Take, for instance, this post on the relative change in prices of soft drinks and processed fats vs. fruits and veggies. The data’s a bit old now, but what a story. From 1985 to 2000, the real, inflation-adjusted cost of fresh fruits and veggies went up almost40 percent, while the costs of soft drinks went down by nearly a quarter.
Putting the numbers in context: a dollar’s worth of coke in 1985 cost just over 75 cents in 2000. But a dollar’s worth of apples or broccoli rose to almost $1.40.

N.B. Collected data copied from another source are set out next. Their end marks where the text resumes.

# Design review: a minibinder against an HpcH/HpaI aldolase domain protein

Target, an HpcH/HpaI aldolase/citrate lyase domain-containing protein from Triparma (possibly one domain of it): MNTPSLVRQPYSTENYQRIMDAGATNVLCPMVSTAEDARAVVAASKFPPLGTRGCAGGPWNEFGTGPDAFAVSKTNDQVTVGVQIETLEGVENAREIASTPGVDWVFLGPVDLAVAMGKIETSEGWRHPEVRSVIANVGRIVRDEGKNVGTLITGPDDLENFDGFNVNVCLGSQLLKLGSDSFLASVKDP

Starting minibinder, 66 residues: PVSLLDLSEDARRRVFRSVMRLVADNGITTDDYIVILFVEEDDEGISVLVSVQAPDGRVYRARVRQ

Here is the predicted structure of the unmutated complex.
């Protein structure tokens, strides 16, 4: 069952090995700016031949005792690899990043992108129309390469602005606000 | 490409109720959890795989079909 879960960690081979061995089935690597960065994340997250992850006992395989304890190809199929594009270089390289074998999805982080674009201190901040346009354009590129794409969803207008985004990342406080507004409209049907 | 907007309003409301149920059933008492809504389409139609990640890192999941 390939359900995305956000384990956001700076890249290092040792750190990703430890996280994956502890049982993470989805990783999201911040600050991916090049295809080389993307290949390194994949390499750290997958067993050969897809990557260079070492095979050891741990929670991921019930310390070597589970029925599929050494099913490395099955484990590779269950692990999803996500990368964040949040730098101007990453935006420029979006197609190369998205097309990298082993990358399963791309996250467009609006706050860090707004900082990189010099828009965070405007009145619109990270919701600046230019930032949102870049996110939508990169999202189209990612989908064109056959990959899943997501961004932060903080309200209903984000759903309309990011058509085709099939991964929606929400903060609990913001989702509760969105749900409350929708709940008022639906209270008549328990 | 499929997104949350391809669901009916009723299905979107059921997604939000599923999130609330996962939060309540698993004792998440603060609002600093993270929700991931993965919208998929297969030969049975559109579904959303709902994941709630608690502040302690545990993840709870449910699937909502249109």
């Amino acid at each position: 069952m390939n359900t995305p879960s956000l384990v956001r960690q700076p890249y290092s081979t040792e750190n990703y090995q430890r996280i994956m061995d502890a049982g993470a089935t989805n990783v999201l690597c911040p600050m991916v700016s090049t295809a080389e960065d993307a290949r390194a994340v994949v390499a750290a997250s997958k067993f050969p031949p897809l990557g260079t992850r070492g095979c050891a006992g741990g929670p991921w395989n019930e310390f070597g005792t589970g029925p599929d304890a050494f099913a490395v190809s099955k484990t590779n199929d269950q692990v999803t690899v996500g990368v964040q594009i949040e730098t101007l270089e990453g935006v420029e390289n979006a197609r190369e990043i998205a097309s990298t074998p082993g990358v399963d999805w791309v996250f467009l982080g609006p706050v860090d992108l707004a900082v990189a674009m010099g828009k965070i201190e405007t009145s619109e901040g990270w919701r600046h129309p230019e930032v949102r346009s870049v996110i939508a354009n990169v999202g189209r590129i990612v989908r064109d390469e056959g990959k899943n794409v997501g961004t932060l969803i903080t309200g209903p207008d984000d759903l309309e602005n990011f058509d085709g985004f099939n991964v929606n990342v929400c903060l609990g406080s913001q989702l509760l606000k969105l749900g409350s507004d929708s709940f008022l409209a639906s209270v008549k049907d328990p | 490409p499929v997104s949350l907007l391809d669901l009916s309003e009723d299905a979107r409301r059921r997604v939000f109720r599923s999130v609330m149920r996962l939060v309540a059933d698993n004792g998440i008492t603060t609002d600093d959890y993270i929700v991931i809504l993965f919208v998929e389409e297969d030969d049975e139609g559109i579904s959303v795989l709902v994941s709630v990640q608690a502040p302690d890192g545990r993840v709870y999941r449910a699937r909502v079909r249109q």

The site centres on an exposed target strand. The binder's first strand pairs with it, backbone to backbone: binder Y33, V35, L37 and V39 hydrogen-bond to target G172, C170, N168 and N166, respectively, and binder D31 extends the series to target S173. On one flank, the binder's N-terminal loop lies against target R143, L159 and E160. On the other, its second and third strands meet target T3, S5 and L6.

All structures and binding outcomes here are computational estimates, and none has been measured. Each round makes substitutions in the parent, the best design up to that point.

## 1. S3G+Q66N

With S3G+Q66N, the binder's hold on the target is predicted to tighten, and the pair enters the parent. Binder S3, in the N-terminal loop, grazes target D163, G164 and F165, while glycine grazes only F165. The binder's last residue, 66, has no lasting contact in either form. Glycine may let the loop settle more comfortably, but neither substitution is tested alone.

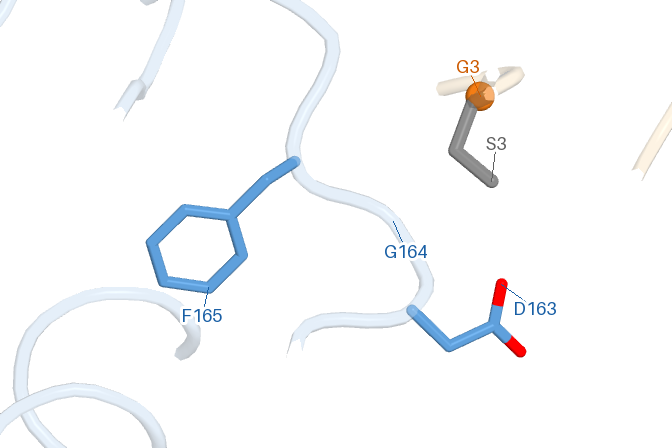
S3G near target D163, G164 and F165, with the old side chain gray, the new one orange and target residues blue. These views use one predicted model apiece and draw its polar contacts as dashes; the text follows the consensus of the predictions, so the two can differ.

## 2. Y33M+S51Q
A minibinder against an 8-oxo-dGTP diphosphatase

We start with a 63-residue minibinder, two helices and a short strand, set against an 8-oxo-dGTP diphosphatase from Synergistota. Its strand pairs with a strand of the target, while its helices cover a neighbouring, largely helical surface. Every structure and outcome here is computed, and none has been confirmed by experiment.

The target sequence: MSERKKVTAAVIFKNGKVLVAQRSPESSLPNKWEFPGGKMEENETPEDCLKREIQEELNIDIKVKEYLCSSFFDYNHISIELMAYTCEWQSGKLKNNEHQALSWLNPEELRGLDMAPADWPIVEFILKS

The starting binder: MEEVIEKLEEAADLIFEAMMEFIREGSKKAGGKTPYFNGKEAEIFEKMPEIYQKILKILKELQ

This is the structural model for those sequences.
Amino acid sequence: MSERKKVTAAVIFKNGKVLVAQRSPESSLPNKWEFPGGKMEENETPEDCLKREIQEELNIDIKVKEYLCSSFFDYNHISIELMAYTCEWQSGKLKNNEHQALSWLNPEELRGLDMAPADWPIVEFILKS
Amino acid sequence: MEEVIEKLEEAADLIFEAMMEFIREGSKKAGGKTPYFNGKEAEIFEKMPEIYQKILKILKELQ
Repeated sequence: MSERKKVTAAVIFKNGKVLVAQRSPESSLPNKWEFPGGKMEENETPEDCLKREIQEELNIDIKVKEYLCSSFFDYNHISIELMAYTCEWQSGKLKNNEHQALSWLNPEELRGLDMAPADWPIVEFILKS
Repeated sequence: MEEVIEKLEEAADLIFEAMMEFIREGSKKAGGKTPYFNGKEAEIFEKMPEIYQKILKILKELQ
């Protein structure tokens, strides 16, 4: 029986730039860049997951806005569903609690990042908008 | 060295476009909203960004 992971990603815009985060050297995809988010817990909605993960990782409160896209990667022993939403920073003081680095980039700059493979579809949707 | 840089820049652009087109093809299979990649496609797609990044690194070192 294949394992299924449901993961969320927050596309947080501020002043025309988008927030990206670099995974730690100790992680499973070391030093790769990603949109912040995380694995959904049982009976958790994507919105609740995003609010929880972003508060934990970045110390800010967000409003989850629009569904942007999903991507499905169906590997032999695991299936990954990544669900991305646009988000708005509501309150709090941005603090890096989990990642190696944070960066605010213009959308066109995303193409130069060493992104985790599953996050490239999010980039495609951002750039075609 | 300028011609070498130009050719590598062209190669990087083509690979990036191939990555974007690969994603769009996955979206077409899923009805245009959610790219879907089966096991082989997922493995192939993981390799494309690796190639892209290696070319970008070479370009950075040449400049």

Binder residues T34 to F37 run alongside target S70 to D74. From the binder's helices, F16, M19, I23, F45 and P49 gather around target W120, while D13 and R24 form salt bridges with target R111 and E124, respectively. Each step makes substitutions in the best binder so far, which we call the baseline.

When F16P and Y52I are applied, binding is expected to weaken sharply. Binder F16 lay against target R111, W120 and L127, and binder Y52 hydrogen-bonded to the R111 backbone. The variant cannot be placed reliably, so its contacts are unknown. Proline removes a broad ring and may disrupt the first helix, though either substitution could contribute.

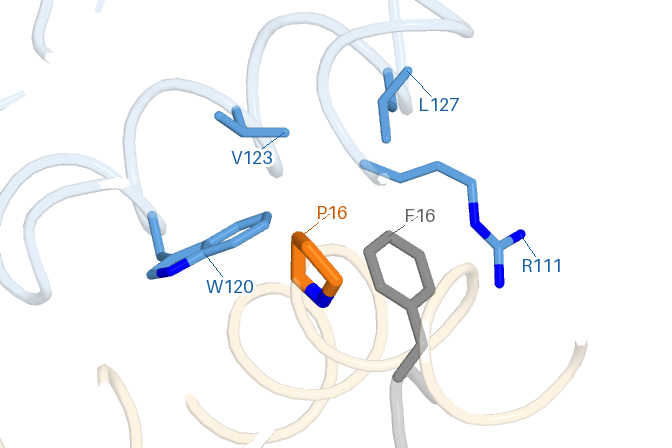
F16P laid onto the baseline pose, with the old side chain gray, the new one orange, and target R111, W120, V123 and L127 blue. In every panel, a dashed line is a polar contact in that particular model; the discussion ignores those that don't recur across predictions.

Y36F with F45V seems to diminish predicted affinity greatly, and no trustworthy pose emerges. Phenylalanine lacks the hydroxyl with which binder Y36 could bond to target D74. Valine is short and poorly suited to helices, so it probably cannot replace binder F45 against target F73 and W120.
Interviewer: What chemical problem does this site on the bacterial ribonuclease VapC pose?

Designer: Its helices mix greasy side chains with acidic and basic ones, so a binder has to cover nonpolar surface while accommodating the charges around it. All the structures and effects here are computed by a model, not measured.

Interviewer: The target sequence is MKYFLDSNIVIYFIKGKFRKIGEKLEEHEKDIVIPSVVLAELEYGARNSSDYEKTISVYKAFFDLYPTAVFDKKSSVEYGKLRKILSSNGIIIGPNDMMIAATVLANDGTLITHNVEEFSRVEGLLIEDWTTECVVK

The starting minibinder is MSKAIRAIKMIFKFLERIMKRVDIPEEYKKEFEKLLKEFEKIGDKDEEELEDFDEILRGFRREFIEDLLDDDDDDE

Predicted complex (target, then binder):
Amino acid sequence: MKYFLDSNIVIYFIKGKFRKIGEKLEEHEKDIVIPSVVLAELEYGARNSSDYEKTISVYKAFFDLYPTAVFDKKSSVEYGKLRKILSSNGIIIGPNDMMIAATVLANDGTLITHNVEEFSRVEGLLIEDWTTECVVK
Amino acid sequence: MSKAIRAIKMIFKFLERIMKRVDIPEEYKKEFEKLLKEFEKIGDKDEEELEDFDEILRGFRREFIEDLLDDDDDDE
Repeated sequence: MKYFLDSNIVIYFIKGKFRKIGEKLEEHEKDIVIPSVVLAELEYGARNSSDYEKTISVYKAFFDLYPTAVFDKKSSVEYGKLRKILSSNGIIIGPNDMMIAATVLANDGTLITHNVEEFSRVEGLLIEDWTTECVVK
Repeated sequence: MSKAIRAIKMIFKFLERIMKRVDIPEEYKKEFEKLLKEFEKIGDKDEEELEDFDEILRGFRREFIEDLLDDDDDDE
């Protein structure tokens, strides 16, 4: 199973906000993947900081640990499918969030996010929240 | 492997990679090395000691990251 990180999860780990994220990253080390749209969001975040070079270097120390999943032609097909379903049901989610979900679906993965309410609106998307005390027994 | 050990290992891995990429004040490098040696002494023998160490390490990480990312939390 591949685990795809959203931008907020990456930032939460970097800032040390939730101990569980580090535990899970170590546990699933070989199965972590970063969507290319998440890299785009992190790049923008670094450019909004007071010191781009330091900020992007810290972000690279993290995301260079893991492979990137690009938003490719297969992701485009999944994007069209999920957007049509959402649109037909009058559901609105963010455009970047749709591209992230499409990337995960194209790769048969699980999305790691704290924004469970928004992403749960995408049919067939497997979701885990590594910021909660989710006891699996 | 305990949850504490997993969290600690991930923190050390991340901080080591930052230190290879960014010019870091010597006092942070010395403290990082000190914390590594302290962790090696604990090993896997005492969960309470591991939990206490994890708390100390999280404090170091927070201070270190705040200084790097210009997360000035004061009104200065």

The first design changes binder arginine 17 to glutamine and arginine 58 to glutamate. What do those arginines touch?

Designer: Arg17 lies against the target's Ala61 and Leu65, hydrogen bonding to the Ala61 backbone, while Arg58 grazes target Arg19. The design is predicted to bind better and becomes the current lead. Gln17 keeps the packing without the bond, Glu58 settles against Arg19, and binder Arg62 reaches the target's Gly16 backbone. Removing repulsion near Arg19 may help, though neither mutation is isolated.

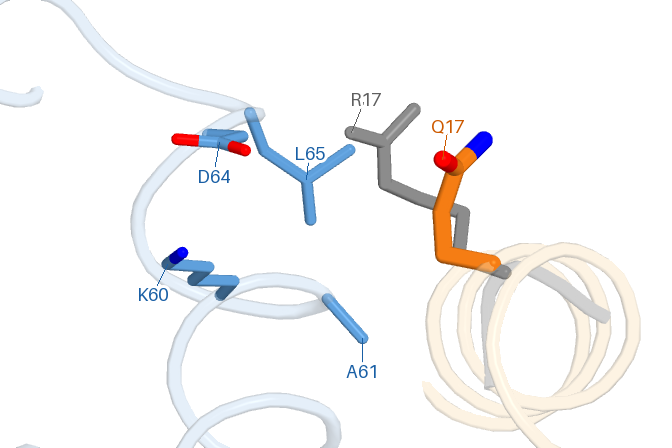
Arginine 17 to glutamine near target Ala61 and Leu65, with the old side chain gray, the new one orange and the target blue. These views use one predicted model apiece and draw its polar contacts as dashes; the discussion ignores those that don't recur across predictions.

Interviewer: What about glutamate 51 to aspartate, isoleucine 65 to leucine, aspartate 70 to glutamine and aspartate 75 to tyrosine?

So the incentives are pretty clear: given that median incomes didn’t rise that much over that period, and poverty rates remained constant, there were quite a few folks who pretty much had no choice but to trade apples for Coke. No wonder North Americans (including Cascadians) grew so much heavier over the period.
Jon Stahl
Wow. This is a powerful picture that tells a sad story.
MichelleV.P.
Great thought-provoking post, and which could perhaps germinate some additional food for thought, such as: Throughout the years, haven’t mass-manufactured “fizzy sugarwater drinks” always been cheaper than more labor-intensive and weather-dependent fresh fruits and veggies?And, during those aforementioned 15 years, since expensive organic produce had become increasingly more available on the supermarket scene, perhaps that could also account for the sky-rocketing price differences?
Arie v.
Unfortunately supermarket price trends do not reflect farmer costs and actual costs of food production. Produce prices don’t reflect oversupply unless you find an independent fruit and veggie stand. (Being Dutch-American and raised blue collar, we went through a lot of 10 cent a pound potatoes – hard to do today.)The poultry industry revolutionized in the 1990s and became much more efficient working now on mega-scales. Soft drinks I don’t get, maybe someone else can explain that one. Shipping water around never seemed that efficient to me, I always thought supermarkets would some day end up bottling their own with local H2O.
Dan
This topic was a Harper’s cover story a few years ago: “Let Them Eat Fat”, about having the lower incomes be sated by cheap calories. Folks need to be reminded of this constantly.
dbrook
Very interesting. My question is: why have the prices of (some) fresh stuff gone up and the processed stuff gone down?
Thriving on less driving
I learned in reading The Ominivore’s Dilemma by Micheal Pollan that the answer to why has the cost of processed food gone down is: corn! Foodstuffs with a falling price on the right side of the chart are all based on US government tax-payer subsidized hybrid corn. Farmers get paid by the government per acre of planted corn so, for certainty of income, they overplant. The result is an excess of corn. The cost goes down. What to do with all the corn? Feed it to cows (dairy, redmeat) even though they are grass-eating ruminants and require higher doses of antibiotics to stay healthy on a corn diet. Feed it to chickens. Reduce it into sweeteners. Make it into corn oil. Put it in soda (principal ingredient: high fructose corn syrup). Americans are eating the unhealthy result of their tax money. Micheal Pollan’s book, The Ominivore’s Dilemma, is a great read.